2、 消除不妥当的释明,我国现行诉讼制度并未实行强制律师代理制度,当事人亲自参加诉讼的现象很普遍,而大多数又无诉讼经验,因此,如果当事人在陈述案件事实时未清楚说明有关事项时,法官可以让当事人就有关事项加以陈述。如果当事人陈述出于情绪化或欺诈性或不适当,法官应当行使释明权予以消除。
3、 补充诉讼材料的释明,诉讼资料不充分时,应当由法官行使释明权使之得以补充。例如对当事人是否申请鉴定、评估等进行释明。这是指当事人已经针对本案的诉讼请求提诉讼材料,但提出的该部分诉讼材料本身有瑕疵时,法官认为需要进行补充、完善时,法官可以向当事人进行释明。
4、 新提出诉讼材料的释明,如果当事人提出原主张未提交有效证据的情况,法官可以对当事人进行释明,而不是要求当事人陈述新的主张。释明的目的是让当事作更充分的陈述,保障其诉讼权利,最终使本案的审理更加充分,案件事实情况更加明了,这符合释明的目的。
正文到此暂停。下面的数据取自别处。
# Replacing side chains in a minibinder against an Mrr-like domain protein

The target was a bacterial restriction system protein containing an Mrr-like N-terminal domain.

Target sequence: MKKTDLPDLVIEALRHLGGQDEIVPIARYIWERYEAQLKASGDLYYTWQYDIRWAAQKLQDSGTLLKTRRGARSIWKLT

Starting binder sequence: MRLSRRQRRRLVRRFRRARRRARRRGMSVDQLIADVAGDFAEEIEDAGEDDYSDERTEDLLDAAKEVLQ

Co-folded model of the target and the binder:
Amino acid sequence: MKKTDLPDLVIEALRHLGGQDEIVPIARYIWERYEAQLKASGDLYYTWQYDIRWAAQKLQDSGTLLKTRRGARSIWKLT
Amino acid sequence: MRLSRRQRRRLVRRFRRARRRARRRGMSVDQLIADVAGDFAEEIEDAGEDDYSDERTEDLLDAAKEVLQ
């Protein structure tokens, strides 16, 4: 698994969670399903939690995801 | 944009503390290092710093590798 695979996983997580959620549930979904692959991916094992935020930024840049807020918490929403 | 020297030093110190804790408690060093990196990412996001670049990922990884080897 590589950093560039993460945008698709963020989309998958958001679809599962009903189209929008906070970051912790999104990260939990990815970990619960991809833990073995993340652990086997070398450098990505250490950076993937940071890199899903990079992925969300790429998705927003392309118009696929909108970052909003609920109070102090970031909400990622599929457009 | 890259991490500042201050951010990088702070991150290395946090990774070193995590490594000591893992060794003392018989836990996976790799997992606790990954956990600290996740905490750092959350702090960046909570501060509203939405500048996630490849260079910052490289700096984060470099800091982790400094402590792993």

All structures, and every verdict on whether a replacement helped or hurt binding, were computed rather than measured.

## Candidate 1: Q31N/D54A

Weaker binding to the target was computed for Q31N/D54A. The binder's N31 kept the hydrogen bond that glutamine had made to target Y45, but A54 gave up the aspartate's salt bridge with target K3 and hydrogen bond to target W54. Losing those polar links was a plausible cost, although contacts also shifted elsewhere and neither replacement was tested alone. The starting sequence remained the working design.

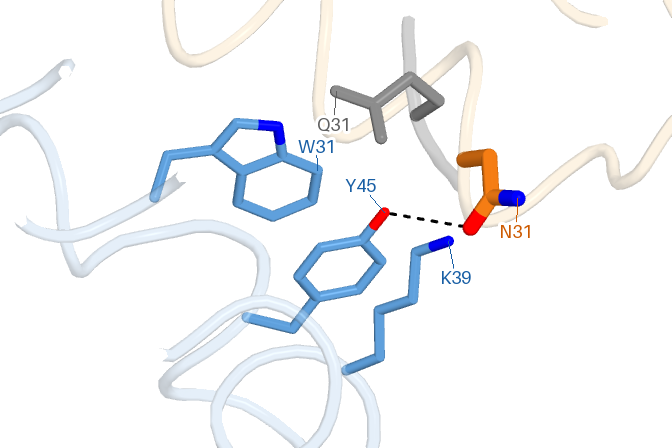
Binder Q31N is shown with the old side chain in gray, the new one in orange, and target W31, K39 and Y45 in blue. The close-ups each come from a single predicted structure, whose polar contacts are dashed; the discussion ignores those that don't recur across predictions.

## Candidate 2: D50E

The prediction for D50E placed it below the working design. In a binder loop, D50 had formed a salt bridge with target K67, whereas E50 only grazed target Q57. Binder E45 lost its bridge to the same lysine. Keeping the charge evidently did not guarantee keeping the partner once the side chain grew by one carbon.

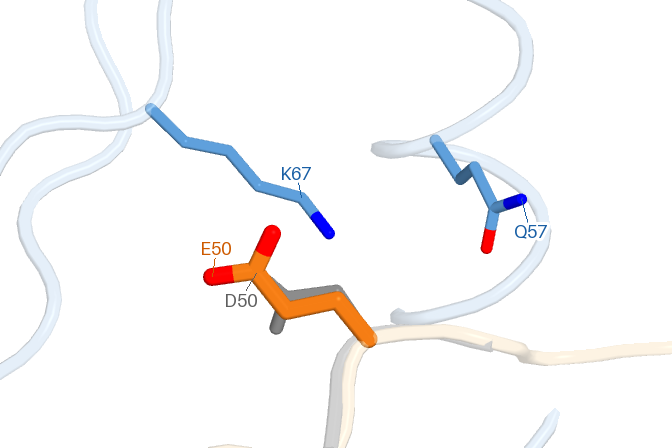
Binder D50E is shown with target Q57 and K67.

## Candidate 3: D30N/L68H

5、 举证方面的释明,目前民事诉讼的证据规则,逐步建立的举证时限制度、证据失权制度及其他强制性证据规则,这些规则对于当事人的民事权利及义务,带来非常重大的影响。所以对于这些证据规则就当向当事人作必要的说明,并且在目前阶段应当使之形成固定格式。
此外,还有一种释明是对适用法律的释明,与上述五种释明的情况不一样。根据《证据规则》第35条第一款规定:“诉讼过程中,当事人主张的法律关系的性质或民事行为的效力与人民法院根据案件事实作出的认定不致的,不受本规定第三十四条规定的限制,人民法院应当告知当事人可以变更诉请求。”例如在合同纠纷案件,当事人起诉主张合同有效要求继续履行,而法官审查认为合同无效应返还财产。此时,应当充许当事人在法官对法律关系性质和民事行为效力的基础上,变更诉讼请求,法官也有义务告知当事人。④如果法官行使释明权,当事人不予理会,法官就应当依法对当事人的诉讼请求作出裁判。
五、关于法官释明的其他问题
1、关于行使是时间,可分为三个阶段。案件受理阶段,例如现行的当事人权利义务告知、诉讼风险告知。庭前证据交换及开庭审理阶段,例如举证通知。宣判阶段是法官心证的公开,法官对判决理由向当事人进行法律观点的阐明,以使当事人对诉讼作出较理性的判断。
2、关于释明的方式书面形式和口头方式均可,如为书面方式应当采用统一的格式,口头方式一般应当记入笔录加以固定。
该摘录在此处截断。